─── DATA LISTING

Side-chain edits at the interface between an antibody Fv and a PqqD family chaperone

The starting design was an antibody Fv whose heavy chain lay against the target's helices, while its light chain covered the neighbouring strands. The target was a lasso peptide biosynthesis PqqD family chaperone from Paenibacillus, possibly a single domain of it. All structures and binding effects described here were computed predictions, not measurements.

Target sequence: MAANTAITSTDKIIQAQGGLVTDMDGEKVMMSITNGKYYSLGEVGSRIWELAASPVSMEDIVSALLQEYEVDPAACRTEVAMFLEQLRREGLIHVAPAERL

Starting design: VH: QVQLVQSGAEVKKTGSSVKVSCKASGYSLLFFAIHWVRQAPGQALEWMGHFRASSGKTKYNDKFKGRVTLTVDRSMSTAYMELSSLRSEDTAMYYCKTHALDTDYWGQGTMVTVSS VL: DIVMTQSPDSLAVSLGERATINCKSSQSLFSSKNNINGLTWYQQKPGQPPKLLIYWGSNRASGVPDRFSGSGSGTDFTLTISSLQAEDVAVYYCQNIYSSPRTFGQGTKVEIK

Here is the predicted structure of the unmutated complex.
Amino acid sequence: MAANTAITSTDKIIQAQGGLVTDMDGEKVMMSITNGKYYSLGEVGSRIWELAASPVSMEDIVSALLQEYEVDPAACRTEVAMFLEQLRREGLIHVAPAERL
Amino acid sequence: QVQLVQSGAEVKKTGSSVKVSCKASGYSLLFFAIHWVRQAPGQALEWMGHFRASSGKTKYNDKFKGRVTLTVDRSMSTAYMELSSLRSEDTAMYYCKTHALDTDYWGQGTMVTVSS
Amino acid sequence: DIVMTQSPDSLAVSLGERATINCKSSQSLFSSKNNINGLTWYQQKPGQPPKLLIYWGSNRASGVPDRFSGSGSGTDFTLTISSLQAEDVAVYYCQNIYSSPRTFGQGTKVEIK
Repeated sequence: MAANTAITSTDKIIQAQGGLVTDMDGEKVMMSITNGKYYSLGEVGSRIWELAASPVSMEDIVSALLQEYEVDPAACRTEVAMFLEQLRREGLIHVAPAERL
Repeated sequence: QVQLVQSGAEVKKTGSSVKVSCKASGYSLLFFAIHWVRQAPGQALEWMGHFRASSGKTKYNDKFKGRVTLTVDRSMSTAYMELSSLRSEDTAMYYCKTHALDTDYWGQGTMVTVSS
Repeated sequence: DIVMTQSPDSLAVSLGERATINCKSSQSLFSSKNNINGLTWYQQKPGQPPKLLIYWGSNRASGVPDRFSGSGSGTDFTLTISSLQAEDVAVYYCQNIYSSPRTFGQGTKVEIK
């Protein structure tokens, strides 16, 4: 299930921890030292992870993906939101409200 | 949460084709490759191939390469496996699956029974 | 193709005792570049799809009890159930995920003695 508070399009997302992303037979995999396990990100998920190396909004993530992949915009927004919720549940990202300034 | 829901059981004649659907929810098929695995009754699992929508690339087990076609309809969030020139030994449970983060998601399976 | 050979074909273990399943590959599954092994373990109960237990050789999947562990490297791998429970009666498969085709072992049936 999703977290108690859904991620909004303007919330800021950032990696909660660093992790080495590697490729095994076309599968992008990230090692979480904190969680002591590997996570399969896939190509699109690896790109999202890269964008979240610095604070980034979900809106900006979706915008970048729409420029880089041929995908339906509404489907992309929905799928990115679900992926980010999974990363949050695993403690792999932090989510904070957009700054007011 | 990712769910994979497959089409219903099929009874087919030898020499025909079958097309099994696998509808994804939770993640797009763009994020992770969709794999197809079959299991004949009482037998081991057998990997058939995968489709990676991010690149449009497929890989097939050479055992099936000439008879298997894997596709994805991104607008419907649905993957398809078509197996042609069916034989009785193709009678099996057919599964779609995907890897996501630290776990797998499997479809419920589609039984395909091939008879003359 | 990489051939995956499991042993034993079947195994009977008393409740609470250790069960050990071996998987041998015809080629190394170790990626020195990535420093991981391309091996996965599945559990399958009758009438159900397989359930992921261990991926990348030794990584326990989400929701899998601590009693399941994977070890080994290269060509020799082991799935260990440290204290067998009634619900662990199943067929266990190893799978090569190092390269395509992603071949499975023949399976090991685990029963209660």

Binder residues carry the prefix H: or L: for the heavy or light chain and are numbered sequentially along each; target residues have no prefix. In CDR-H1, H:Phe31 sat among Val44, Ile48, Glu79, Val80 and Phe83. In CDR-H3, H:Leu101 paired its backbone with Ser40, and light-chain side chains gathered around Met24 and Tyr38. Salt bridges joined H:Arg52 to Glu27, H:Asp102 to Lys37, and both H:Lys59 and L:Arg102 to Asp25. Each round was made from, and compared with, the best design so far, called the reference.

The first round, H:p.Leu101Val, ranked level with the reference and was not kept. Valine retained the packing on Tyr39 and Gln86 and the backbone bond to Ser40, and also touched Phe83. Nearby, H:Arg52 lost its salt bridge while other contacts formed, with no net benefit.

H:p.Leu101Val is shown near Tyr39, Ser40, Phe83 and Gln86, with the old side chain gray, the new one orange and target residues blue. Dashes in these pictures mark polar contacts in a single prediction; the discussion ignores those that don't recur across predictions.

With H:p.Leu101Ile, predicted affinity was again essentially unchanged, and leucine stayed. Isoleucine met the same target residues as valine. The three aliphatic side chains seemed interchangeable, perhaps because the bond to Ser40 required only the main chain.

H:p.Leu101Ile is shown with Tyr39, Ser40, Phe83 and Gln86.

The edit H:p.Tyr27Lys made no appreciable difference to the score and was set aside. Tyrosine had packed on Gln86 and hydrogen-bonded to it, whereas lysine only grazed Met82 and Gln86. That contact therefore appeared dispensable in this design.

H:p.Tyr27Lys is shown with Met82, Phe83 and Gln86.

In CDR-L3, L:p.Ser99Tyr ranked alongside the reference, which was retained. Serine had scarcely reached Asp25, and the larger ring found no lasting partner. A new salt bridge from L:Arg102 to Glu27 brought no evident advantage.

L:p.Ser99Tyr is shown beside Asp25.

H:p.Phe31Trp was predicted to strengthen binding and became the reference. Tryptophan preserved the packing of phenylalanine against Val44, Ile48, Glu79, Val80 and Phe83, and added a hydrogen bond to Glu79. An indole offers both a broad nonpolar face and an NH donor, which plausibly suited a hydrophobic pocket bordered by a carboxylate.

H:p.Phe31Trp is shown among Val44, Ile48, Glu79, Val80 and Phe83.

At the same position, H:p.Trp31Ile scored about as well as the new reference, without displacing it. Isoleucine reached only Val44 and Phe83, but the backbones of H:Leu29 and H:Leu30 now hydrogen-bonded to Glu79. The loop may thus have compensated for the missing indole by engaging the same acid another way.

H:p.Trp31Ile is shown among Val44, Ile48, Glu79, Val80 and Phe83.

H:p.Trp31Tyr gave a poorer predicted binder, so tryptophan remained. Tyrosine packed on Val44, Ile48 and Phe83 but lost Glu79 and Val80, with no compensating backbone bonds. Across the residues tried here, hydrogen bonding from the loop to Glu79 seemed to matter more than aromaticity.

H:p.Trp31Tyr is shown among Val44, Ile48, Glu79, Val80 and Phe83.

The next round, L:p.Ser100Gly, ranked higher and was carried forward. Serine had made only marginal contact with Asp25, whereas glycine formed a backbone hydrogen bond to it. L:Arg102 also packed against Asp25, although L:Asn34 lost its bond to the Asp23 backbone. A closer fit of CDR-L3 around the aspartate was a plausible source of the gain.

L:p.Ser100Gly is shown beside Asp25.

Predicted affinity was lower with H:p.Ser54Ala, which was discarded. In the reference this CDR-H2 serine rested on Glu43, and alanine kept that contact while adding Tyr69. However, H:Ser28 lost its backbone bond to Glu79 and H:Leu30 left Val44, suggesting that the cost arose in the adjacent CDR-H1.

──────

**PROBLEM STATEMENT:**
Exactly as written, restate every record in the listing.

**EXERCISE ANSWER:**
Side-chain edits at the interface between an antibody Fv and a PqqD family chaperone

The starting design was an antibody Fv whose heavy chain lay against the target's helices, while its light chain covered the neighbouring strands. The target was a lasso peptide biosynthesis PqqD family chaperone from Paenibacillus, possibly a single domain of it. All structures and binding effects described here were computed predictions, not measurements.

Target sequence: MAANTAITSTDKIIQAQGGLVTDMDGEKVMMSITNGKYYSLGEVGSRIWELAASPVSMEDIVSALLQEYEVDPAACRTEVAMFLEQLRREGLIHVAPAERL

Starting design: VH: QVQLVQSGAEVKKTGSSVKVSCKASGYSLLFFAIHWVRQAPGQALEWMGHFRASSGKTKYNDKFKGRVTLTVDRSMSTAYMELSSLRSEDTAMYYCKTHALDTDYWGQGTMVTVSS VL: DIVMTQSPDSLAVSLGERATINCKSSQSLFSSKNNINGLTWYQQKPGQPPKLLIYWGSNRASGVPDRFSGSGSGTDFTLTISSLQAEDVAVYYCQNIYSSPRTFGQGTKVEIK

Here is the predicted structure of the unmutated complex.
Amino acid sequence: MAANTAITSTDKIIQAQGGLVTDMDGEKVMMSITNGKYYSLGEVGSRIWELAASPVSMEDIVSALLQEYEVDPAACRTEVAMFLEQLRREGLIHVAPAERL
Amino acid sequence: QVQLVQSGAEVKKTGSSVKVSCKASGYSLLFFAIHWVRQAPGQALEWMGHFRASSGKTKYNDKFKGRVTLTVDRSMSTAYMELSSLRSEDTAMYYCKTHALDTDYWGQGTMVTVSS
Amino acid sequence: DIVMTQSPDSLAVSLGERATINCKSSQSLFSSKNNINGLTWYQQKPGQPPKLLIYWGSNRASGVPDRFSGSGSGTDFTLTISSLQAEDVAVYYCQNIYSSPRTFGQGTKVEIK
Repeated sequence: MAANTAITSTDKIIQAQGGLVTDMDGEKVMMSITNGKYYSLGEVGSRIWELAASPVSMEDIVSALLQEYEVDPAACRTEVAMFLEQLRREGLIHVAPAERL
Repeated sequence: QVQLVQSGAEVKKTGSSVKVSCKASGYSLLFFAIHWVRQAPGQALEWMGHFRASSGKTKYNDKFKGRVTLTVDRSMSTAYMELSSLRSEDTAMYYCKTHALDTDYWGQGTMVTVSS
Repeated sequence: DIVMTQSPDSLAVSLGERATINCKSSQSLFSSKNNINGLTWYQQKPGQPPKLLIYWGSNRASGVPDRFSGSGSGTDFTLTISSLQAEDVAVYYCQNIYSSPRTFGQGTKVEIK
């Protein structure tokens, strides 16, 4: 299930921890030292992870993906939101409200 | 949460084709490759191939390469496996699956029974 | 193709005792570049799809009890159930995920003695 508070399009997302992303037979995999396990990100998920190396909004993530992949915009927004919720549940990202300034 | 829901059981004649659907929810098929695995009754699992929508690339087990076609309809969030020139030994449970983060998601399976 | 050979074909273990399943590959599954092994373990109960237990050789999947562990490297791998429970009666498969085709072992049936 999703977290108690859904991620909004303007919330800021950032990696909660660093992790080495590697490729095994076309599968992008990230090692979480904190969680002591590997996570399969896939190509699109690896790109999202890269964008979240610095604070980034979900809106900006979706915008970048729409420029880089041929995908339906509404489907992309929905799928990115679900992926980010999974990363949050695993403690792999932090989510904070957009700054007011 | 990712769910994979497959089409219903099929009874087919030898020499025909079958097309099994696998509808994804939770993640797009763009994020992770969709794999197809079959299991004949009482037998081991057998990997058939995968489709990676991010690149449009497929890989097939050479055992099936000439008879298997894997596709994805991104607008419907649905993957398809078509197996042609069916034989009785193709009678099996057919599964779609995907890897996501630290776990797998499997479809419920589609039984395909091939008879003359 | 990489051939995956499991042993034993079947195994009977008393409740609470250790069960050990071996998987041998015809080629190394170790990626020195990535420093991981391309091996996965599945559990399958009758009438159900397989359930992921261990991926990348030794990584326990989400929701899998601590009693399941994977070890080994290269060509020799082991799935260990440290204290067998009634619900662990199943067929266990190893799978090569190092390269395509992603071949499975023949399976090991685990029963209660």

Binder residues carry the prefix H: or L: for the heavy or light chain and are numbered sequentially along each; target residues have no prefix. In CDR-H1, H:Phe31 sat among Val44, Ile48, Glu79, Val80 and Phe83. In CDR-H3, H:Leu101 paired its backbone with Ser40, and light-chain side chains gathered around Met24 and Tyr38. Salt bridges joined H:Arg52 to Glu27, H:Asp102 to Lys37, and both H:Lys59 and L:Arg102 to Asp25. Each round was made from, and compared with, the best design so far, called the reference.

The first round, H:p.Leu101Val, ranked level with the reference and was not kept. Valine retained the packing on Tyr39 and Gln86 and the backbone bond to Ser40, and also touched Phe83. Nearby, H:Arg52 lost its salt bridge while other contacts formed, with no net benefit.

H:p.Leu101Val is shown near Tyr39, Ser40, Phe83 and Gln86, with the old side chain gray, the new one orange and target residues blue. Dashes in these pictures mark polar contacts in a single prediction; the discussion ignores those that don't recur across predictions.

With H:p.Leu101Ile, predicted affinity was again essentially unchanged, and leucine stayed. Isoleucine met the same target residues as valine. The three aliphatic side chains seemed interchangeable, perhaps because the bond to Ser40 required only the main chain.

H:p.Leu101Ile is shown with Tyr39, Ser40, Phe83 and Gln86.

The edit H:p.Tyr27Lys made no appreciable difference to the score and was set aside. Tyrosine had packed on Gln86 and hydrogen-bonded to it, whereas lysine only grazed Met82 and Gln86. That contact therefore appeared dispensable in this design.

H:p.Tyr27Lys is shown with Met82, Phe83 and Gln86.

In CDR-L3, L:p.Ser99Tyr ranked alongside the reference, which was retained. Serine had scarcely reached Asp25, and the larger ring found no lasting partner. A new salt bridge from L:Arg102 to Glu27 brought no evident advantage.

L:p.Ser99Tyr is shown beside Asp25.

H:p.Phe31Trp was predicted to strengthen binding and became the reference. Tryptophan preserved the packing of phenylalanine against Val44, Ile48, Glu79, Val80 and Phe83, and added a hydrogen bond to Glu79. An indole offers both a broad nonpolar face and an NH donor, which plausibly suited a hydrophobic pocket bordered by a carboxylate.

H:p.Phe31Trp is shown among Val44, Ile48, Glu79, Val80 and Phe83.

At the same position, H:p.Trp31Ile scored about as well as the new reference, without displacing it. Isoleucine reached only Val44 and Phe83, but the backbones of H:Leu29 and H:Leu30 now hydrogen-bonded to Glu79. The loop may thus have compensated for the missing indole by engaging the same acid another way.

H:p.Trp31Ile is shown among Val44, Ile48, Glu79, Val80 and Phe83.

H:p.Trp31Tyr gave a poorer predicted binder, so tryptophan remained. Tyrosine packed on Val44, Ile48 and Phe83 but lost Glu79 and Val80, with no compensating backbone bonds. Across the residues tried here, hydrogen bonding from the loop to Glu79 seemed to matter more than aromaticity.

H:p.Trp31Tyr is shown among Val44, Ile48, Glu79, Val80 and Phe83.

The next round, L:p.Ser100Gly, ranked higher and was carried forward. Serine had made only marginal contact with Asp25, whereas glycine formed a backbone hydrogen bond to it. L:Arg102 also packed against Asp25, although L:Asn34 lost its bond to the Asp23 backbone. A closer fit of CDR-L3 around the aspartate was a plausible source of the gain.

L:p.Ser100Gly is shown beside Asp25.

Predicted affinity was lower with H:p.Ser54Ala, which was discarded. In the reference this CDR-H2 serine rested on Glu43, and alanine kept that contact while adding Tyr69. However, H:Ser28 lost its backbone bond to Glu79 and H:Leu30 left Val44, suggesting that the cost arose in the adjacent CDR-H1.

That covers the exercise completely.